Поступаем строго по уставу: выполняем все отданные допрежь приказы до
поступления новых… Поскольку мы еще кое-что недовыполнили, надо приступать.
Конкретнее — будем обследовать «Ладогу».
— А нахрен? — тоскливо вопросил в пространство Мазур.
— Мой друг, прекрасно понимаю обуревающие вас сомнения.
Я и сам плохо верю, что на «Ладоге» обнаружится нечто интересное. Но приказ у
нас был недвусмысленный: обследовать все три корабля. При том, что возможностей
для нормальной работы в городе у нас в одночасье не стало, выбор небогат… А
люди мы военные. Ничего, не журись. Я тут поразмыслил и пришел к выводу, что
ничегошеньки мы не запороли и нигде не напортачили. Делали в этих условиях все,
что могли. Выяснили все, что могли. А с тебя вообще спрос невелик: тебе
говорили погружаться, и ты исправно делал «бульк», как то глюкало из анекдота…

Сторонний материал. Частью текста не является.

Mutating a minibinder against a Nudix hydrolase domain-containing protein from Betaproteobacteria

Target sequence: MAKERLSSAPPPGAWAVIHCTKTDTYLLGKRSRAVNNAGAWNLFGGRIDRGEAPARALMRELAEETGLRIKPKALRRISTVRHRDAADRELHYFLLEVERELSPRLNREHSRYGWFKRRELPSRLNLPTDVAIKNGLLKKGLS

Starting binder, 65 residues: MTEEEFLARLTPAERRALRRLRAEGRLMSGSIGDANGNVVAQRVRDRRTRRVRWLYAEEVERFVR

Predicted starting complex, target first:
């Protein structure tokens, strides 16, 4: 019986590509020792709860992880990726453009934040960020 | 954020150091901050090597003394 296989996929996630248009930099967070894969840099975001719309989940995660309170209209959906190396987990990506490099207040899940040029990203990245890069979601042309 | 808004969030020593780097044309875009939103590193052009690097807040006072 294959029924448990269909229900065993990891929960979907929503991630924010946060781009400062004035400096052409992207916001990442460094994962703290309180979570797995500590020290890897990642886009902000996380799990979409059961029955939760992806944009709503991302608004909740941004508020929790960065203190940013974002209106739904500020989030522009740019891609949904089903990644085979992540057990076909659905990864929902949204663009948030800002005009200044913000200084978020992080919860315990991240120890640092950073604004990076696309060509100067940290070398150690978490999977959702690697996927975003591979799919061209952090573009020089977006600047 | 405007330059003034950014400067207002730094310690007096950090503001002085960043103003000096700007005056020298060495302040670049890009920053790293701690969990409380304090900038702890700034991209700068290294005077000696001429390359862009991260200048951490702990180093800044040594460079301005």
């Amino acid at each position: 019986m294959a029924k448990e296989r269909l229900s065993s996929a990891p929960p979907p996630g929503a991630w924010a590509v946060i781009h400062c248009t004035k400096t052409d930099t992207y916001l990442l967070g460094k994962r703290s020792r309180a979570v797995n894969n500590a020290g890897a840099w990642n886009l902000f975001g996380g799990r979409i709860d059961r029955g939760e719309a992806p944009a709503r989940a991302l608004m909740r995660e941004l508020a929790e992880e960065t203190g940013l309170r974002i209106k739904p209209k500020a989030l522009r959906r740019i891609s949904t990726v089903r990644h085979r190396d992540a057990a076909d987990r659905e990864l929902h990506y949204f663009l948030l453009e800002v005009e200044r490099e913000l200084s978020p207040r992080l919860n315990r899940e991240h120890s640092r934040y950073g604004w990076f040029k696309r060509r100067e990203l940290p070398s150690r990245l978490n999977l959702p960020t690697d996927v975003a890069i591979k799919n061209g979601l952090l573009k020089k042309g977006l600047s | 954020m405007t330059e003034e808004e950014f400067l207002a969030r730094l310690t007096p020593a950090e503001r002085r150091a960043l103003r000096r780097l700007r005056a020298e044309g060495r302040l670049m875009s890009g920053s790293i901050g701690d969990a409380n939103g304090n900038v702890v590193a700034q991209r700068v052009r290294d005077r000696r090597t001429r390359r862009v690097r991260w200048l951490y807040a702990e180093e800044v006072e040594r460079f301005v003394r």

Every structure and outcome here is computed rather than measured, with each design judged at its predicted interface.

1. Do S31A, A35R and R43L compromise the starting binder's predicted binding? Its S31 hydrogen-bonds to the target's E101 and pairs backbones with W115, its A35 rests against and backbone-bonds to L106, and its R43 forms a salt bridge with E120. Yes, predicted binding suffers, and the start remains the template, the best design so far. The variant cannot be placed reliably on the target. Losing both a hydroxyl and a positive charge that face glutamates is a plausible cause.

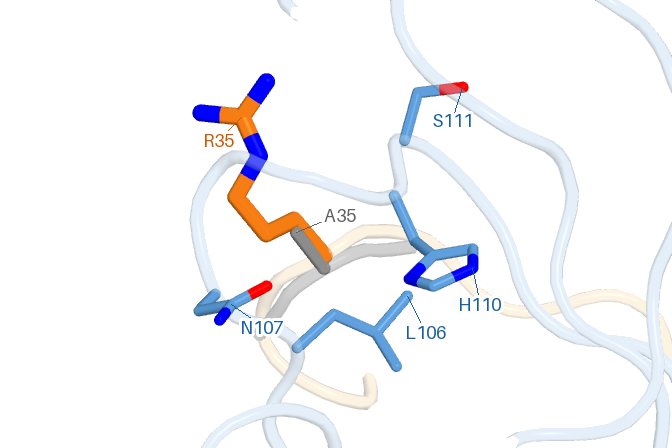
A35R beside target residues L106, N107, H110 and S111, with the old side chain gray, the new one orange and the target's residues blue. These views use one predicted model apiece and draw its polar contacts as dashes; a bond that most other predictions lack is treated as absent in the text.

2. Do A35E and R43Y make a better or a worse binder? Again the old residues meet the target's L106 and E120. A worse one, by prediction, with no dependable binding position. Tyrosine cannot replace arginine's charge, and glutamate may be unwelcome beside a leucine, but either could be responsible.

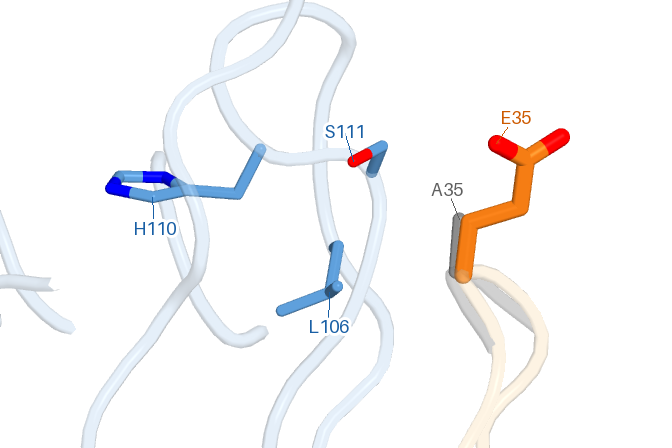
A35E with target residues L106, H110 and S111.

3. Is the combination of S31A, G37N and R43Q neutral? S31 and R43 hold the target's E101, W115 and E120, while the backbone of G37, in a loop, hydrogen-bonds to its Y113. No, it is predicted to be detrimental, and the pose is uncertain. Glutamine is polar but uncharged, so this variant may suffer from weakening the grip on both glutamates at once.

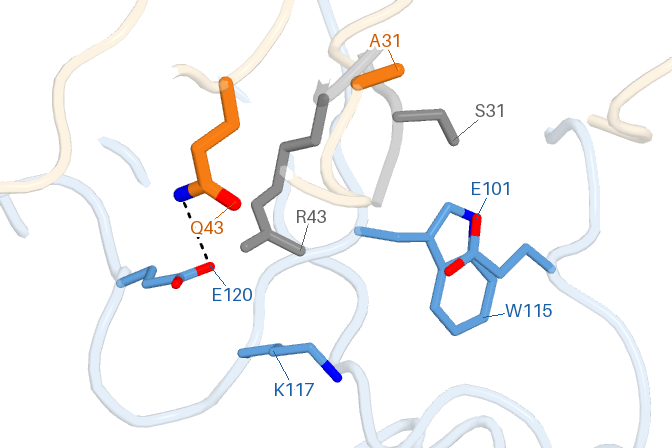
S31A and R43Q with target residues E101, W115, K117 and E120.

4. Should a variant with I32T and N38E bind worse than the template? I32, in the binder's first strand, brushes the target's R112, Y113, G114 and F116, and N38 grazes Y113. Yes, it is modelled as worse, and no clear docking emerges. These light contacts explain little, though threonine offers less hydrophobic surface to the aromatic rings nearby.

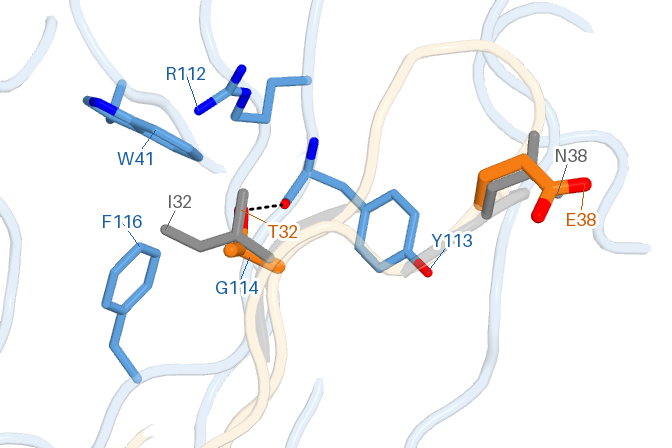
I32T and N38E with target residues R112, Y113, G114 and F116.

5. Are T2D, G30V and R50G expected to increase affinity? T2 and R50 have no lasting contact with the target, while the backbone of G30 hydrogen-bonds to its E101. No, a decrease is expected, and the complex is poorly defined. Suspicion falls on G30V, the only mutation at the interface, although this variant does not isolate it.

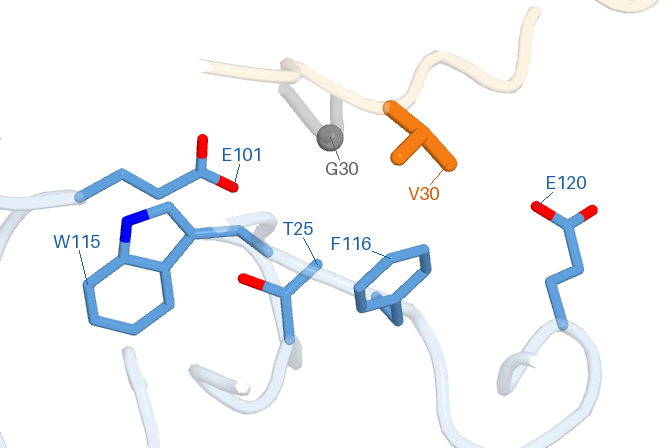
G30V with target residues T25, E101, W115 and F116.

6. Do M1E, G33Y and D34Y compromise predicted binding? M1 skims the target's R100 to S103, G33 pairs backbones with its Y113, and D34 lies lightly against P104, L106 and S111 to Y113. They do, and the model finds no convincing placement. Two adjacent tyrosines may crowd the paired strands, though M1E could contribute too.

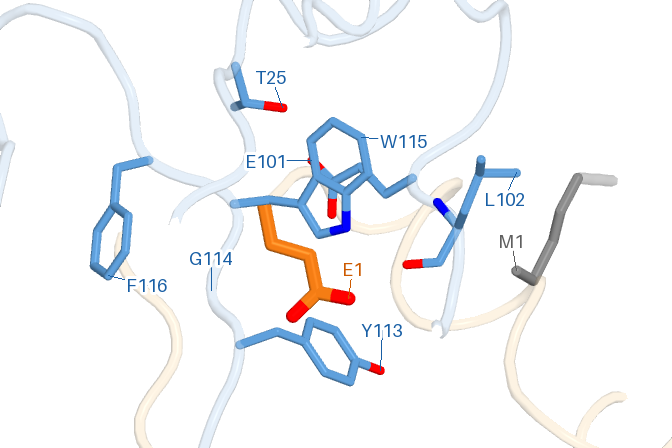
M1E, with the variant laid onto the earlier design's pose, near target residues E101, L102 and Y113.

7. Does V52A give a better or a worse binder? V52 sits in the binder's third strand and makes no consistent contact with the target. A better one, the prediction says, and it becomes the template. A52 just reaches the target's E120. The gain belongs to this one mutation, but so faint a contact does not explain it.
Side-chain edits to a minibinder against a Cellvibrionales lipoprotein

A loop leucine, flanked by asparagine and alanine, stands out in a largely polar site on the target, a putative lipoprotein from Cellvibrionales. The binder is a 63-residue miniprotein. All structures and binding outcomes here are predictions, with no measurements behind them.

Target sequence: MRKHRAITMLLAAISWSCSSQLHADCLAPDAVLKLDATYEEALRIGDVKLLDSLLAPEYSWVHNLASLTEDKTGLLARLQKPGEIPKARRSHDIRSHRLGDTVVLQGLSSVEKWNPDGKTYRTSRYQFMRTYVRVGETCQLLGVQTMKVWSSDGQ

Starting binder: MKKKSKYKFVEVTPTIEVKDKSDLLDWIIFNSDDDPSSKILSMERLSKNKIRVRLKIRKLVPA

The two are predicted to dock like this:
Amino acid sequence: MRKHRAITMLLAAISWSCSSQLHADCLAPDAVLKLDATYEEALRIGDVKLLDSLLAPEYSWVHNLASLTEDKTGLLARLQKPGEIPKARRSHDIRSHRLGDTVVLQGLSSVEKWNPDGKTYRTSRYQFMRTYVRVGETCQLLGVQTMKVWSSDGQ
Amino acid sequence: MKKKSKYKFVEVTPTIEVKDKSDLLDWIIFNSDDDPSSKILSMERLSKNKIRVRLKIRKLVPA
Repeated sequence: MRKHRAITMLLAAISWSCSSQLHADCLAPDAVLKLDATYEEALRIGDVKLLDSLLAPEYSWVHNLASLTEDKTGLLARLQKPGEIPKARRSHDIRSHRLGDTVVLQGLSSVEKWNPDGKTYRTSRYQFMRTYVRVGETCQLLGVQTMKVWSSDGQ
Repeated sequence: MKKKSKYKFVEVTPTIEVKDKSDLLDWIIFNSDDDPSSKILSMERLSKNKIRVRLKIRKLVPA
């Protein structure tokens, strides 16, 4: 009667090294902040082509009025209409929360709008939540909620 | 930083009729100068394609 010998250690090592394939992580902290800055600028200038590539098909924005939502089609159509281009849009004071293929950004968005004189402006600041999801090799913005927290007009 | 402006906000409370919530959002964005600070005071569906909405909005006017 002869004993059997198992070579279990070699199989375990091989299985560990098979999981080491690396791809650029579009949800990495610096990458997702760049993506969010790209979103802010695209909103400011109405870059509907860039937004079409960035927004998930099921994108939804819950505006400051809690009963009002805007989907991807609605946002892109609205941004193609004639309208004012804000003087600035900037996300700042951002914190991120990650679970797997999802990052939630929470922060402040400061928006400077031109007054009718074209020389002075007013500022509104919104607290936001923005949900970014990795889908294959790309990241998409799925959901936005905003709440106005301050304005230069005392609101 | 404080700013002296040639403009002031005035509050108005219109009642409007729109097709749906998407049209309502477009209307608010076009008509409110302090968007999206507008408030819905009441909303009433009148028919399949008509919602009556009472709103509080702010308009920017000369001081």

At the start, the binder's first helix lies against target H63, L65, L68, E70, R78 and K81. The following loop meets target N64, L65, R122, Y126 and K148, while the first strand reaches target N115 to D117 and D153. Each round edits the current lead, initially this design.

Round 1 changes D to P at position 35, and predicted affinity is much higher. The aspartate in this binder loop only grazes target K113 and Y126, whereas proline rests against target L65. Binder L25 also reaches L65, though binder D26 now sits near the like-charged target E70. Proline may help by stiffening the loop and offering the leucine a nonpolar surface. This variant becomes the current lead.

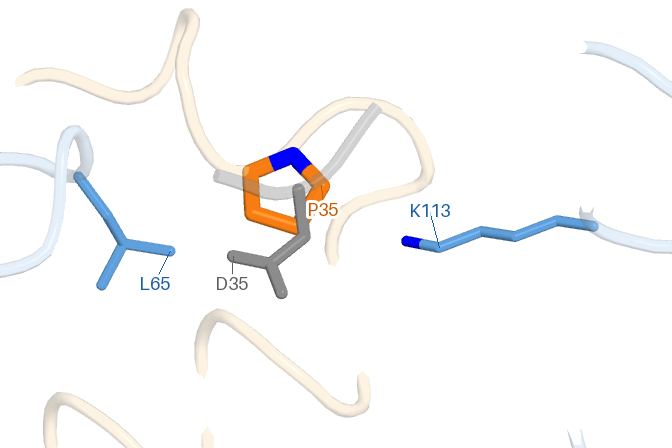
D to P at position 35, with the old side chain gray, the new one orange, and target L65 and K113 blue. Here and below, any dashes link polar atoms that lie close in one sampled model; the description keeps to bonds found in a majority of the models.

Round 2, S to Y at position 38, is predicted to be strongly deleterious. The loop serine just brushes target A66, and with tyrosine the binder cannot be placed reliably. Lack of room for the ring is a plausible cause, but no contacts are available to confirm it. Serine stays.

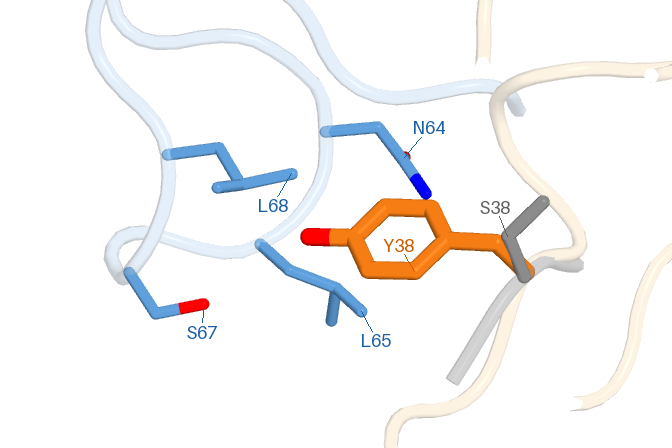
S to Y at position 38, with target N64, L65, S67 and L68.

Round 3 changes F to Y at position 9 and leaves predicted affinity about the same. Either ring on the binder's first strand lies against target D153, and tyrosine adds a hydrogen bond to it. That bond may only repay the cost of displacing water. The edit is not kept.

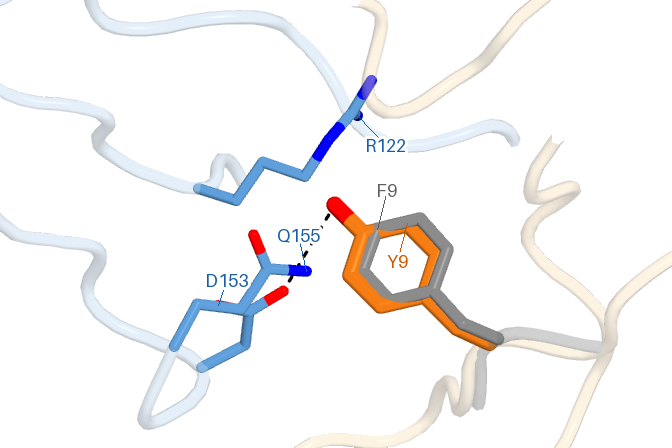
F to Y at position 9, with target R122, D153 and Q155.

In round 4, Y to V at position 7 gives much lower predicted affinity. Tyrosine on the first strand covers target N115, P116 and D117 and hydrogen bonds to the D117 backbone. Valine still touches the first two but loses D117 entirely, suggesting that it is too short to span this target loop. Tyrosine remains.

Однако он был угрюм, и Мазур прекрасно понимал, что гнетет
майора: доказать, будто ты сделал все, что мог, иногда бывает чертовски тяжело,
начальство сплошь и рядом склонно считать, что оно тебя отправило на задание не
затем, чтобы ты педантично и четко выполнял приказы, а для того, чтобы ты
совершал чудеса, желательно в немеренном количестве. Хотя прямо этого и не говорится,
большинство начальственных резолюций на рапортах, равно как и разносов,
сводится к сей нехитрой истине: отчего вы, такие-сякие, совершили мало чудес?
— Слушай, — сказал он осторожно. — Коли уж теперь
кораблю ведено выступать в своем подлинном обличье… Может, всеми наличными
силами высадить десант на тот островок? Смотришь, и найдем что-то интересное…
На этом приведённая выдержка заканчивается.